City laws don't just affect group homes

The U.S. Justice Department's suit against the city of Baltimore alleging discriminatory zoning practices related to drug-treatment group homes in the wake of Mayor Sheila Dixon's unsuccessful efforts to win City Council support for amending the law ("U.S. sues city over zoning," April 25) reminds us of other barriers to her initiatives, including her efforts to end homelessness.

First, the same conditional-use ordinance that the Justice Department now alleges has illegally restricted the development of drug-treatment group homes also applies to homes and shelters for homeless people.

The city's 10-year plan to end homelessness acknowledges that the ordinance requirement "may violate fair housing laws" and sets the goal of amending the provision, but to date, the provision remains law.

We urge the city and the City Council, in their negotiations with the Justice Department, to remove all discriminatory zoning provisions, not just those applied to drug-treatment group homes.

Second, the need for housing for extremely low-income people during this economic crisis is undeniable ("Homeless face growing demand for housing," April 27).

Despite the apparent need, however, the Housing Authority of Baltimore City's commitment to develop truly affordable housing is minimal. Recent estimates suggest that more than 3,410 people in Baltimore do not have homes, a 14 percent increase since 2007.

Notwithstanding this clear evidence of increased need for affordable housing, HABC recently announced that only 19.5 percent of its new housing production in the coming year, a mere 598 units, will be rental housing for extremely low-income persons. That's a paltry sum when people are suffering.

Although the mayor may not control the City Council, she does control the Housing Authority, and, now more than ever, she must be vigilant and create housing for those in need.

Antonia K. Fasanelli, Baltimore The writer is executive director of the Homeless Persons Representation Project.

Plan B issue not a matter of science

Apparently the editors of The Baltimore Sun understand the nature of neither science nor politics ("The politics of Plan B," editorial, April 24).

Certainly, science is involved in the development of technology such as Plan B, but the question as to whether the resulting technology should or ought to be used is simply not a scientific question.

An answer, either way, is not a "triumph of science over politics."

A decision regarding government policy regarding the use of technology is nothing if not a political decision.

Charles Roswell, Columbia

Bad assumptions endanger pensions

On Monday The Baltimore Sun presented us with yet another excellent analysis of an important issue facing legislators and the public, this time in the form of unfunded pension obligations in local and state government pension plans in the state ("No quick fix," April 28).

In looking at the various assumptions used regarding investment yields in the plans, it is no surprise that these plans are seriously at risk. Nowhere in my long experience working with private pensions have I seen or heard of a plan's assumptions of 7 percent to 8 percent per annum.

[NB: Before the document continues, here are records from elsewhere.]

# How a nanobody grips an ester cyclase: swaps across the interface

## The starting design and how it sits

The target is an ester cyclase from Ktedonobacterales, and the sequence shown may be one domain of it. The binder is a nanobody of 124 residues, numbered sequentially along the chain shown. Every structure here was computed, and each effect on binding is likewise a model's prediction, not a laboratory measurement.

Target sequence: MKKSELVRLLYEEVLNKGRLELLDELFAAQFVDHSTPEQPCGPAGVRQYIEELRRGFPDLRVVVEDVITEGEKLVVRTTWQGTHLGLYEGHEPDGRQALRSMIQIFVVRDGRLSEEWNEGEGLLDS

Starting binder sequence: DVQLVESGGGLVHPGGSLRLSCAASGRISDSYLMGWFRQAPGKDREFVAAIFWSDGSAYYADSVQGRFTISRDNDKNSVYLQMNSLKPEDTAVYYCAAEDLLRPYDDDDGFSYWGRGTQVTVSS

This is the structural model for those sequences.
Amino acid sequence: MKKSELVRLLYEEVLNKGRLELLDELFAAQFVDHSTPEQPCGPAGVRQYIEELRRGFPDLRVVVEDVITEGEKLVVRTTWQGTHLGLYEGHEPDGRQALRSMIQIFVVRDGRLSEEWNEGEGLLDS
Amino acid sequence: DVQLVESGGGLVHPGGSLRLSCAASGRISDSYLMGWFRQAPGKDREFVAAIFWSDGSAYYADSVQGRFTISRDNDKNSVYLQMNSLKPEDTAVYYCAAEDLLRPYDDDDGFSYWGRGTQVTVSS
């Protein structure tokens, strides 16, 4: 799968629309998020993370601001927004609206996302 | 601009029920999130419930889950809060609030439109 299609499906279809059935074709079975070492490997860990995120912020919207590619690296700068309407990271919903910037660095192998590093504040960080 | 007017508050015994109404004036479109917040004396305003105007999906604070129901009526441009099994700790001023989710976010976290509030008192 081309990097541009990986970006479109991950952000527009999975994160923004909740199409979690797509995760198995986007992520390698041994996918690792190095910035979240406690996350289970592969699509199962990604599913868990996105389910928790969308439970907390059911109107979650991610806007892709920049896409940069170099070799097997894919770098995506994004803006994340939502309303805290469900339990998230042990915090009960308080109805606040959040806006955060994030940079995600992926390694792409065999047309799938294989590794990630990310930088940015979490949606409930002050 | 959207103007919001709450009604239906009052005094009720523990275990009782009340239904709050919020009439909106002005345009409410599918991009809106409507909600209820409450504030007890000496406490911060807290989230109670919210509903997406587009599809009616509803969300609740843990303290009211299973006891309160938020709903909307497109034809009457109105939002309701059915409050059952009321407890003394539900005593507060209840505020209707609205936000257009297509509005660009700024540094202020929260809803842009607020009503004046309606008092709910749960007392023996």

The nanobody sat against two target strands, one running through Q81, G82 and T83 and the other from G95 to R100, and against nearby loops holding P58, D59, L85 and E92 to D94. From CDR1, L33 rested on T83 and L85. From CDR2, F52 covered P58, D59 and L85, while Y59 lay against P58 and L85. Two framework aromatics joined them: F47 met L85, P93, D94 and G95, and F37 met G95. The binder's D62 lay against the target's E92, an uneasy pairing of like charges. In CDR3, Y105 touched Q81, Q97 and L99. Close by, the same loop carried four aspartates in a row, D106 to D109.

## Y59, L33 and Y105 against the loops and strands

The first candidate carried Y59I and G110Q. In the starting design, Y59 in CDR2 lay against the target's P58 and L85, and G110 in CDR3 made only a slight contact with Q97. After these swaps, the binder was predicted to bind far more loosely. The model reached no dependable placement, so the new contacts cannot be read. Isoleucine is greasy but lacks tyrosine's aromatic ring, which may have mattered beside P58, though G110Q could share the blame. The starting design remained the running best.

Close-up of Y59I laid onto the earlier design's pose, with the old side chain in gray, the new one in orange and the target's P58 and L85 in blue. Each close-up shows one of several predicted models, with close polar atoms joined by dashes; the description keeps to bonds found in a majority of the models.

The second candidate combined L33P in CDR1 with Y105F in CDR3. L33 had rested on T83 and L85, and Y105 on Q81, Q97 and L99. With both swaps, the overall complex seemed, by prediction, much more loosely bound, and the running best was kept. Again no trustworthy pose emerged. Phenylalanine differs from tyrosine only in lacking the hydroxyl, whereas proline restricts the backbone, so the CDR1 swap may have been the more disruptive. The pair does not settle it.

Where were the pension boards, where were the actuaries, where were the auditors? If current pension promises are kept for these plans, the public will likely face huge increases in taxes for a long period of time.

This is scandalous. When will our elected representatives do their jobs in a responsible way?

Sam Davis, Towson

, The writer is a former manager for Black and Decker who worked with the company's pension plan.